Dave Pilch. Well, Dave is a bass player and he knew Greg Penny. You see Greg Penny knew Teddy and Dave, and he called them in when I went to LA. What was amazing was that Dave Pilch played on my most favourite album at the time which was Mary Margaret O’Hara Miss America, he played the bass on all of that. And I was in the company of the best musicians I’ve ever played with really. So I pulled them in for Candyfloss. And by the time of this new album I found a bass player in Britain that’s equivalent to Dave, so I didn’t have to get someone over from America. I’ve got Tim Harris, who plays with Steelye Span, he’s a great folk player.


It’s interesting about kd lang because I think the Drag album is the best thing she’s done in such a long time; again it’s back to the personal and the intimate, she kind of went so commercial for a while there.

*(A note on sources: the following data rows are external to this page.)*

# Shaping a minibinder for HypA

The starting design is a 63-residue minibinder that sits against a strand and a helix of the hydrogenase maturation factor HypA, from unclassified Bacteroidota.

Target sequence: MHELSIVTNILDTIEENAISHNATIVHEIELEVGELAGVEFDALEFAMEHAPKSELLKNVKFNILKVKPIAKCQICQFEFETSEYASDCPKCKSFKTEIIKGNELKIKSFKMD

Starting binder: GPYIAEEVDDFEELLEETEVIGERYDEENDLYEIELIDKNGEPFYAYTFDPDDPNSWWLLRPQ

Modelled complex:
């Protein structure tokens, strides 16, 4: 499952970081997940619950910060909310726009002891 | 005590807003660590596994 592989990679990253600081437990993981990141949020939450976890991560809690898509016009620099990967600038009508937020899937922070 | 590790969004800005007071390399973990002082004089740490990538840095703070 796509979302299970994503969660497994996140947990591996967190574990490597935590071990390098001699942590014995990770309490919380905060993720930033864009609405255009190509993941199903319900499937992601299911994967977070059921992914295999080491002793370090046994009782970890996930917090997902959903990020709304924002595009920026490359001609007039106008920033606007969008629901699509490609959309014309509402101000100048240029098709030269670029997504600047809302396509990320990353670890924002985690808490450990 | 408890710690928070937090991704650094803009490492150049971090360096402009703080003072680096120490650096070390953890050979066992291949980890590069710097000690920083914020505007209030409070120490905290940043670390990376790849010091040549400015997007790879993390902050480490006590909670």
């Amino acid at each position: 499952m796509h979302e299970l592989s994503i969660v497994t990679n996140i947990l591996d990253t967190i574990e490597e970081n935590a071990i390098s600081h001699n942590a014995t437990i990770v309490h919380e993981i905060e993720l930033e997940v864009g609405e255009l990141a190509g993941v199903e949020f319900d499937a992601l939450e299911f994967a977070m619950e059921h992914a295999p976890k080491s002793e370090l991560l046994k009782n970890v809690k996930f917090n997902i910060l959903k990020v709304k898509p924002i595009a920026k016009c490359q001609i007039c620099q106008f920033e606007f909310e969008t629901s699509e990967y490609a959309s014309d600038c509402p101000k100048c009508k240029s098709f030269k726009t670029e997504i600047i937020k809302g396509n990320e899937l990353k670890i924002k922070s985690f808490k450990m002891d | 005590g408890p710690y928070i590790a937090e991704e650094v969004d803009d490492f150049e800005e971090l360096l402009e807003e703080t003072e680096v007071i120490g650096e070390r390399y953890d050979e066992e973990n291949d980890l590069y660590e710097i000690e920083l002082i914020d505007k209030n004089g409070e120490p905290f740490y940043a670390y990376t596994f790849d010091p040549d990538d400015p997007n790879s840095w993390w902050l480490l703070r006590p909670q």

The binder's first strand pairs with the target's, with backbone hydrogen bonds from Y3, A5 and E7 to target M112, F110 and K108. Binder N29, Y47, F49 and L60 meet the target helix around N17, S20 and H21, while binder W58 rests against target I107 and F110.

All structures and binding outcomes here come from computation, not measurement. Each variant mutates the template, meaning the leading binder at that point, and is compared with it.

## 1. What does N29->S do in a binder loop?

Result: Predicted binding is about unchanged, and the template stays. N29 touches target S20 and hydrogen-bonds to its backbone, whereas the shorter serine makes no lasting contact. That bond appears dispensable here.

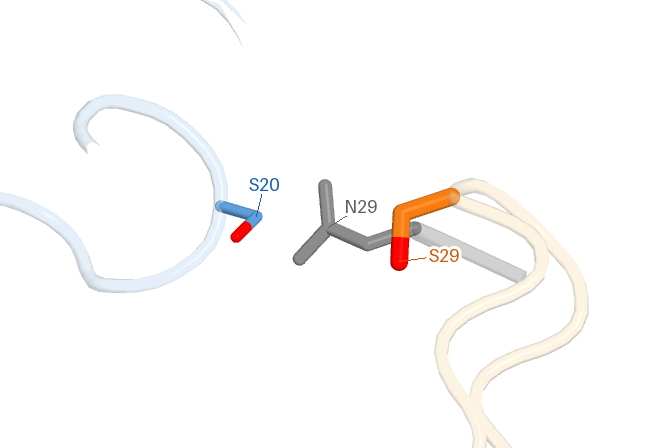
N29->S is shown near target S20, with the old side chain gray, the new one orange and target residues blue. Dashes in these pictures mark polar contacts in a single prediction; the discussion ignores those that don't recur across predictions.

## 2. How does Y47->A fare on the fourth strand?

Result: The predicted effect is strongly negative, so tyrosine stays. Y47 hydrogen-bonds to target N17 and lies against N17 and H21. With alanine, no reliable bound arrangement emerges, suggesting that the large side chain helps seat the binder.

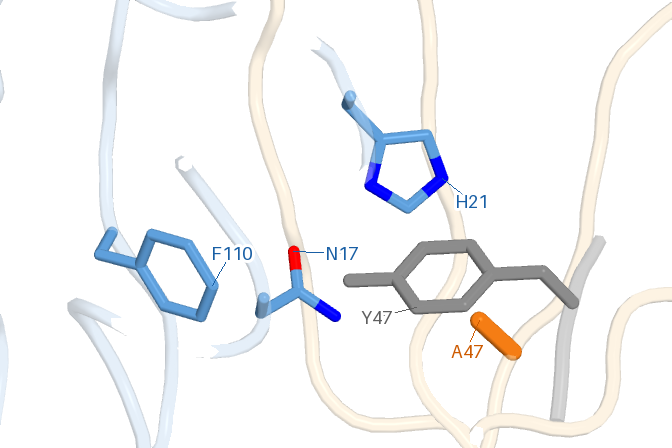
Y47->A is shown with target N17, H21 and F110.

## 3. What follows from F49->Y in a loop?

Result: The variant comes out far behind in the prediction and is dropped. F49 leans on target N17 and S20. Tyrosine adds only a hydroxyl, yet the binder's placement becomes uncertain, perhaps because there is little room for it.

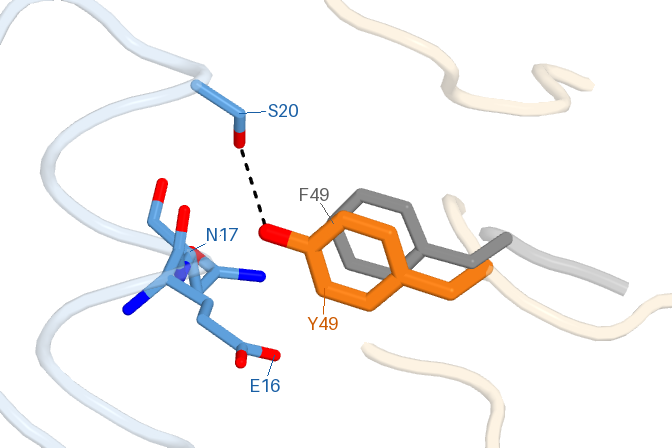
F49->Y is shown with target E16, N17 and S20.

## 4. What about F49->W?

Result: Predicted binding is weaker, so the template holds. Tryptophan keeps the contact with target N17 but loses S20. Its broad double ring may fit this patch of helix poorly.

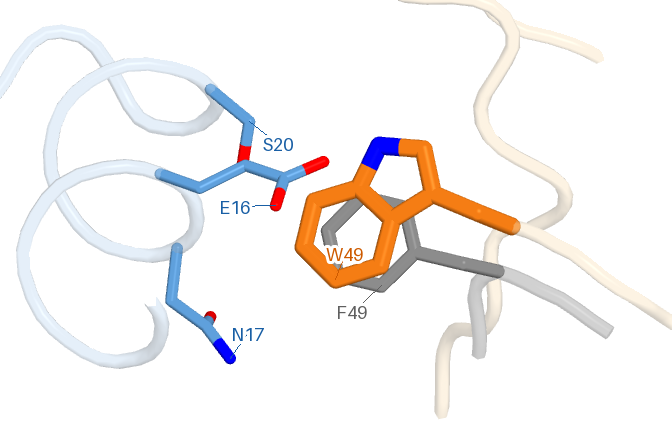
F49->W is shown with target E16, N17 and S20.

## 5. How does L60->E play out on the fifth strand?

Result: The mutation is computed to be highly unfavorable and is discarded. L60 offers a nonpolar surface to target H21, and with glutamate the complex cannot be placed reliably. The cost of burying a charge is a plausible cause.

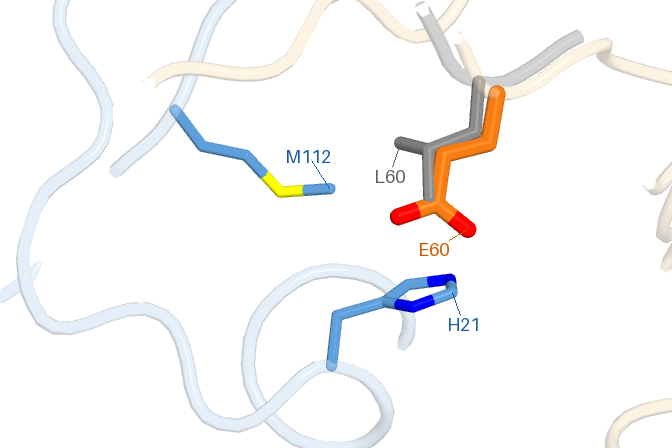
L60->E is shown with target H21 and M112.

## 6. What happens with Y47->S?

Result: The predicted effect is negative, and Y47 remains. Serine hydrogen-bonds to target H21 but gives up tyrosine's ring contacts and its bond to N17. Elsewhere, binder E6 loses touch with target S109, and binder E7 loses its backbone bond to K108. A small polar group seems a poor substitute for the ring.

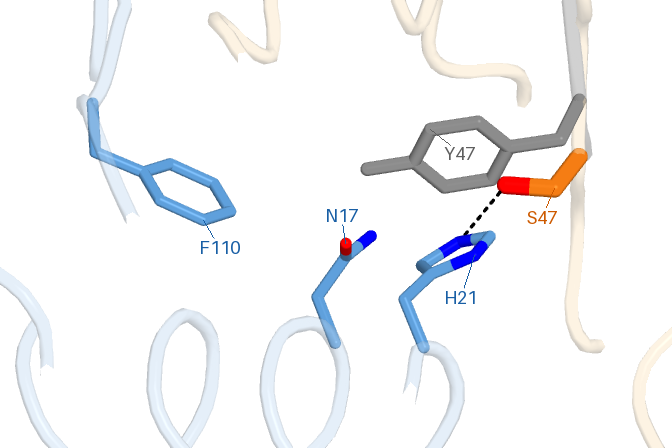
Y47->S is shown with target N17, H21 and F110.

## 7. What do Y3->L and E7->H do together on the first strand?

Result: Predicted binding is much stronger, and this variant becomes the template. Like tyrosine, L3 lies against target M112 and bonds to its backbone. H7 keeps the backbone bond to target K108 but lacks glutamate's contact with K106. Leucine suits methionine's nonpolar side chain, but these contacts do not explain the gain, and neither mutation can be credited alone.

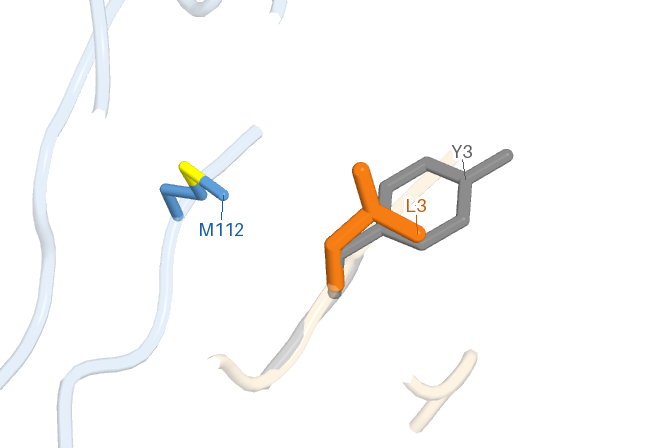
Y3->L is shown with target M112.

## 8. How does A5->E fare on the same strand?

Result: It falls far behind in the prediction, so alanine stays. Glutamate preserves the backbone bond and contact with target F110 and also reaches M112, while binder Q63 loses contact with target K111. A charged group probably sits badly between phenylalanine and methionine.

Well I feel really responsible for a lot of the reasons for why she got to do “Last Cigarette,” because I was told by Teddy, who was in my house living with me, that he was doing the album with kd and she wanted to sing about addictions, cigarette addictions, and should we try and write something? And I remember thinking, immediately my attenae goes – a song about cigarettes, Boo has one already – and I called Boo up and we got a tape together and gave it to Teddy. And he went to LA and within two weeks Teddy called very nonplussed and said, oh kd recorded that song, tell Boo. Of course we were all very excited. Because we’re pretty down to earth, us, you know we’re not, I mean we have really good times, we like to live in that fantasy world that we are in amongst the stars and everyone is, but you know we don’t… What I am trying to say is that we are very romantic and we like the story behind things rather than – me, Boo, Teddy, Roy – we’re all a bit maverick I think. We’re all pretty untogether as far as being, playing the game. I don’t think we play whatever the game is.

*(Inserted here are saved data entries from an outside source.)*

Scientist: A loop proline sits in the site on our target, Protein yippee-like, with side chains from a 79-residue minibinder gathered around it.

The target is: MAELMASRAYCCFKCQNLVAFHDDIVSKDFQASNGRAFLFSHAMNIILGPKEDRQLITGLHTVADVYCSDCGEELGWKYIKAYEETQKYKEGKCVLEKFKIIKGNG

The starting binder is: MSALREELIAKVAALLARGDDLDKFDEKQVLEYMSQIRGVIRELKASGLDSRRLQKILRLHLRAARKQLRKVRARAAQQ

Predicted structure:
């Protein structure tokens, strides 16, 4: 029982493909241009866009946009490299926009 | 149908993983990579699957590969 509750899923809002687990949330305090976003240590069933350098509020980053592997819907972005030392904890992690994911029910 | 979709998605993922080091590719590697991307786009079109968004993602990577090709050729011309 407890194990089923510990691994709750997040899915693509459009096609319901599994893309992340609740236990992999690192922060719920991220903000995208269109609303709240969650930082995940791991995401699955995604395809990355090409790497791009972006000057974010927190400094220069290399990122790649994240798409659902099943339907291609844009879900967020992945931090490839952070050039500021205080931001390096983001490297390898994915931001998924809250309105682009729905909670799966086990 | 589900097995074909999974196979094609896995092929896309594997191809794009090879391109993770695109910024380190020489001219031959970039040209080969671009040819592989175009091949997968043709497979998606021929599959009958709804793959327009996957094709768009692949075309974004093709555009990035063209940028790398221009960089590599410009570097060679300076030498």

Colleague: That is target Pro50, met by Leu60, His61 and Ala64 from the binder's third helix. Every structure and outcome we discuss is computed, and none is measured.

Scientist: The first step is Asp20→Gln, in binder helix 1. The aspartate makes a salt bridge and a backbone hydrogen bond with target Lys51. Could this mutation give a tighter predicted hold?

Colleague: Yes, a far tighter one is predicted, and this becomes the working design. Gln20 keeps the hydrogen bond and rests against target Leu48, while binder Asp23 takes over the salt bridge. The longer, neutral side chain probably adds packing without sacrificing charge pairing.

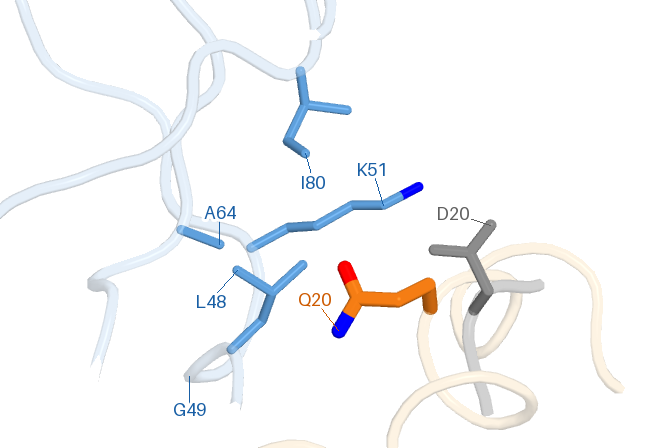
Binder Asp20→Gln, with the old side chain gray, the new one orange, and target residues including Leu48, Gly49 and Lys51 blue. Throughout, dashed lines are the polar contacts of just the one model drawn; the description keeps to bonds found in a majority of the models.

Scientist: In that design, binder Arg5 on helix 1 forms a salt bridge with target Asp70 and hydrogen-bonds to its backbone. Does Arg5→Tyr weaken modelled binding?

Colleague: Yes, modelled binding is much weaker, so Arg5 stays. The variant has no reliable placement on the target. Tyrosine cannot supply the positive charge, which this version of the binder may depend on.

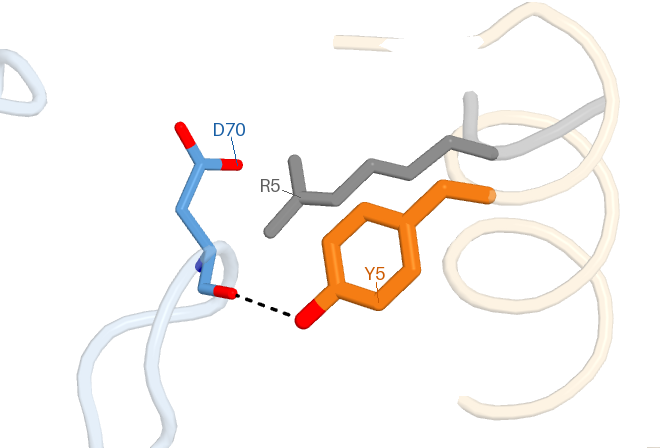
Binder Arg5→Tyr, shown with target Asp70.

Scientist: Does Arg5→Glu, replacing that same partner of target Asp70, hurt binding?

And as you so aptly put earlier on, if you did and if you had all that hype surrounding you, you couldn’t sit in a caf like this having a chat, you couldn’t walk the streets, whatever, and who needs that?

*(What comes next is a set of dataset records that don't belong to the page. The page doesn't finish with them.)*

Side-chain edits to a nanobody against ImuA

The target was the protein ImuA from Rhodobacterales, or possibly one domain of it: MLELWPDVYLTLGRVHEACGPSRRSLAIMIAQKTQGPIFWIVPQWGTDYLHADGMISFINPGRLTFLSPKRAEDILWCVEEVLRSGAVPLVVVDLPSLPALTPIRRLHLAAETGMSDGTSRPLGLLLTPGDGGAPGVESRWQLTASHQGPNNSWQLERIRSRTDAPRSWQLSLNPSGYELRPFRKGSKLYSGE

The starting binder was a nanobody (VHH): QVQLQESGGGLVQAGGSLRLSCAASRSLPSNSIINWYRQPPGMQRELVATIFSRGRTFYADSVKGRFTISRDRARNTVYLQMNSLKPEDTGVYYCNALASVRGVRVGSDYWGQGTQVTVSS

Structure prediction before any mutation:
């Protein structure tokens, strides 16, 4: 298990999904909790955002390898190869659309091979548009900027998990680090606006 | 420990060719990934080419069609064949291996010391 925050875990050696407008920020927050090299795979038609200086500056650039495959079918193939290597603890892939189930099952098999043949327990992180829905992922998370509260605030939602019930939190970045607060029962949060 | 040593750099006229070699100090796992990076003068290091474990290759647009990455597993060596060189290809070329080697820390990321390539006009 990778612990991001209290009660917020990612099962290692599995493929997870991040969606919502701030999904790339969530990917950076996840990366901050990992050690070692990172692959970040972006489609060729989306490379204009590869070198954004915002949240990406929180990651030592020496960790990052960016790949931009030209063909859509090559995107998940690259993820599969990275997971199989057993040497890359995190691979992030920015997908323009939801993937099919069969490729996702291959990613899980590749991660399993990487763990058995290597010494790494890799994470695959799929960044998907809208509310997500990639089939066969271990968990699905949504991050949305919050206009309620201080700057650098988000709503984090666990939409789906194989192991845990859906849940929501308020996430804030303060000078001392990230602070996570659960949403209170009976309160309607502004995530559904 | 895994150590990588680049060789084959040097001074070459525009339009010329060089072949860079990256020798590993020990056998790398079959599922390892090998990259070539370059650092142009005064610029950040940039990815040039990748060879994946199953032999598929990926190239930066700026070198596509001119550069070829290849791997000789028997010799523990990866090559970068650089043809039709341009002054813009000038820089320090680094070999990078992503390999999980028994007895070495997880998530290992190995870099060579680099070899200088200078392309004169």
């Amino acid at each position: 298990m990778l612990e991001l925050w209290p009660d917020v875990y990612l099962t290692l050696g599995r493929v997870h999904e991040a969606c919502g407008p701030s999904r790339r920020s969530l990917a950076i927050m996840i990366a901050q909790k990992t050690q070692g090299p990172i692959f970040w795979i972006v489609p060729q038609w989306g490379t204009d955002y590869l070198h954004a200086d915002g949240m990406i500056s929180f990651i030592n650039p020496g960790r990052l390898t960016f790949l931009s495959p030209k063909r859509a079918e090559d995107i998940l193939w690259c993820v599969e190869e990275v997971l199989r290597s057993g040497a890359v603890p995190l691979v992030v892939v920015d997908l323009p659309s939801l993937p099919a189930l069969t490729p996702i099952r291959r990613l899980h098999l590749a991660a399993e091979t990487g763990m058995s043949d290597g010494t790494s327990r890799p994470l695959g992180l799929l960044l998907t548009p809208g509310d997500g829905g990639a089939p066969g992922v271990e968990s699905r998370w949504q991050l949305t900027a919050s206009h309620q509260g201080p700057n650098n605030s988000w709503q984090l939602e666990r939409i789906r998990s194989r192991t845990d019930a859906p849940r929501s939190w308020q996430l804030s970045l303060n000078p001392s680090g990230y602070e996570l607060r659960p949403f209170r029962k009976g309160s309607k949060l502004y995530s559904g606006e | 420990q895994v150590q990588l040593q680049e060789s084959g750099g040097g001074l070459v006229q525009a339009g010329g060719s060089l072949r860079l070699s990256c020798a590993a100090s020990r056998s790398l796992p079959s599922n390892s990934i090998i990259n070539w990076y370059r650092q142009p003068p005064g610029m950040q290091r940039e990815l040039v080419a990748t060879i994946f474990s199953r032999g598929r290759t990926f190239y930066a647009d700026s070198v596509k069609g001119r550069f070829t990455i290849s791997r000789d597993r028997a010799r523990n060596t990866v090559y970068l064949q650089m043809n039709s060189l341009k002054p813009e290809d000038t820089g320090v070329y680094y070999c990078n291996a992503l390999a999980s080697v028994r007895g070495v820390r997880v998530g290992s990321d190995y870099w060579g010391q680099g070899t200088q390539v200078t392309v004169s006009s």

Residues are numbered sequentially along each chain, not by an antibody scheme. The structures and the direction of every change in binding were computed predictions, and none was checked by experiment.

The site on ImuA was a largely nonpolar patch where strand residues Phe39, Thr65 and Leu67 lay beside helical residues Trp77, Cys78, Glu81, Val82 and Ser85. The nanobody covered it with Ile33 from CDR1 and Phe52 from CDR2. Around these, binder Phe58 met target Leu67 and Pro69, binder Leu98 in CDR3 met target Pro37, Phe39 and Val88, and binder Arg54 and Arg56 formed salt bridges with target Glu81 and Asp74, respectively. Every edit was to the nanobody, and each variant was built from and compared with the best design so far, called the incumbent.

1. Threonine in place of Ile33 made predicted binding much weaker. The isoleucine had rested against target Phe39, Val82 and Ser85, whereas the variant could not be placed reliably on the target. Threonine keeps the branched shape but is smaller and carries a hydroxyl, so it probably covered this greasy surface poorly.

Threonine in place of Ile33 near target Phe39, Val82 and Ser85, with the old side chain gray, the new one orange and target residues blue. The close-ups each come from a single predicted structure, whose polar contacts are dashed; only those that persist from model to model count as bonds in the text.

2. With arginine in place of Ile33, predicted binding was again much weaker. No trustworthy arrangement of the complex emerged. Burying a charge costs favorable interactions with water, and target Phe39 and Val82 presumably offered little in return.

It’s very scary, all that Fairground stuff. Because when we were on Top of the Pops the next day I went out in the street and it was very scary, folk coming up asking me for autographs. And I remember someone shouting across the street, “You’re that ‘I don’t want’ girl!” – you know, which is the first line in “Perfect” – “I don’t want half-hearted love affairs.” And he called me “I don’t want” – “Look everybody, it’s ‘I don’t want’!” And that was very bizarre, and I’m not, when someone comes up and asks for an autograph I kind of go, well, why? What do you want? Do you want to talk about something? I love it when people come up and go, I really like what you did and I really think that you’re fantastic. I think that’s great when someone does that, especially when you’re maybe a bit down or something. But no, it’s no overwhelming by any stretch of the imagination. Which is great.


I found “Pefect” was a bit of an odd song out on that album, anyway.


Well I knew at the time that it was definitely the single, but I knew that if we didn’t get the other stuff first then that would be it, we’d have that and then no-one would listen to anything else. That wasn’t quite what happened, but there were people that loved “Perfect” and hated the album, or hated “Perfect” but loved the album.


I didn’t hate it, I thought it was cute, I just much preferred “Smile in a Whisper” or whatever —


We used “Perfect” at the end of the set to cheer everybody up because we were because we were all full of, the rest of the songs were all full of angst and break-up and love gone wrong, so “Perfect” was thrown in at the end of the hour to make everybody dance a little bit, and it worked perfectly for that. So to make it the single was just missing the point a little bit, to make it the first single was missing the point.


Like “Town Without Pity.”


But they were right — it’s a great single, and it was fast and furious and still exists, which is great.


Do you want another coffee?


I was just thinking we should try and go next door and maybe get these, and then we can find a quieter place.


[We then went into Warner Records where Eddi played me tracks off the album that would become Angels & Electricity.]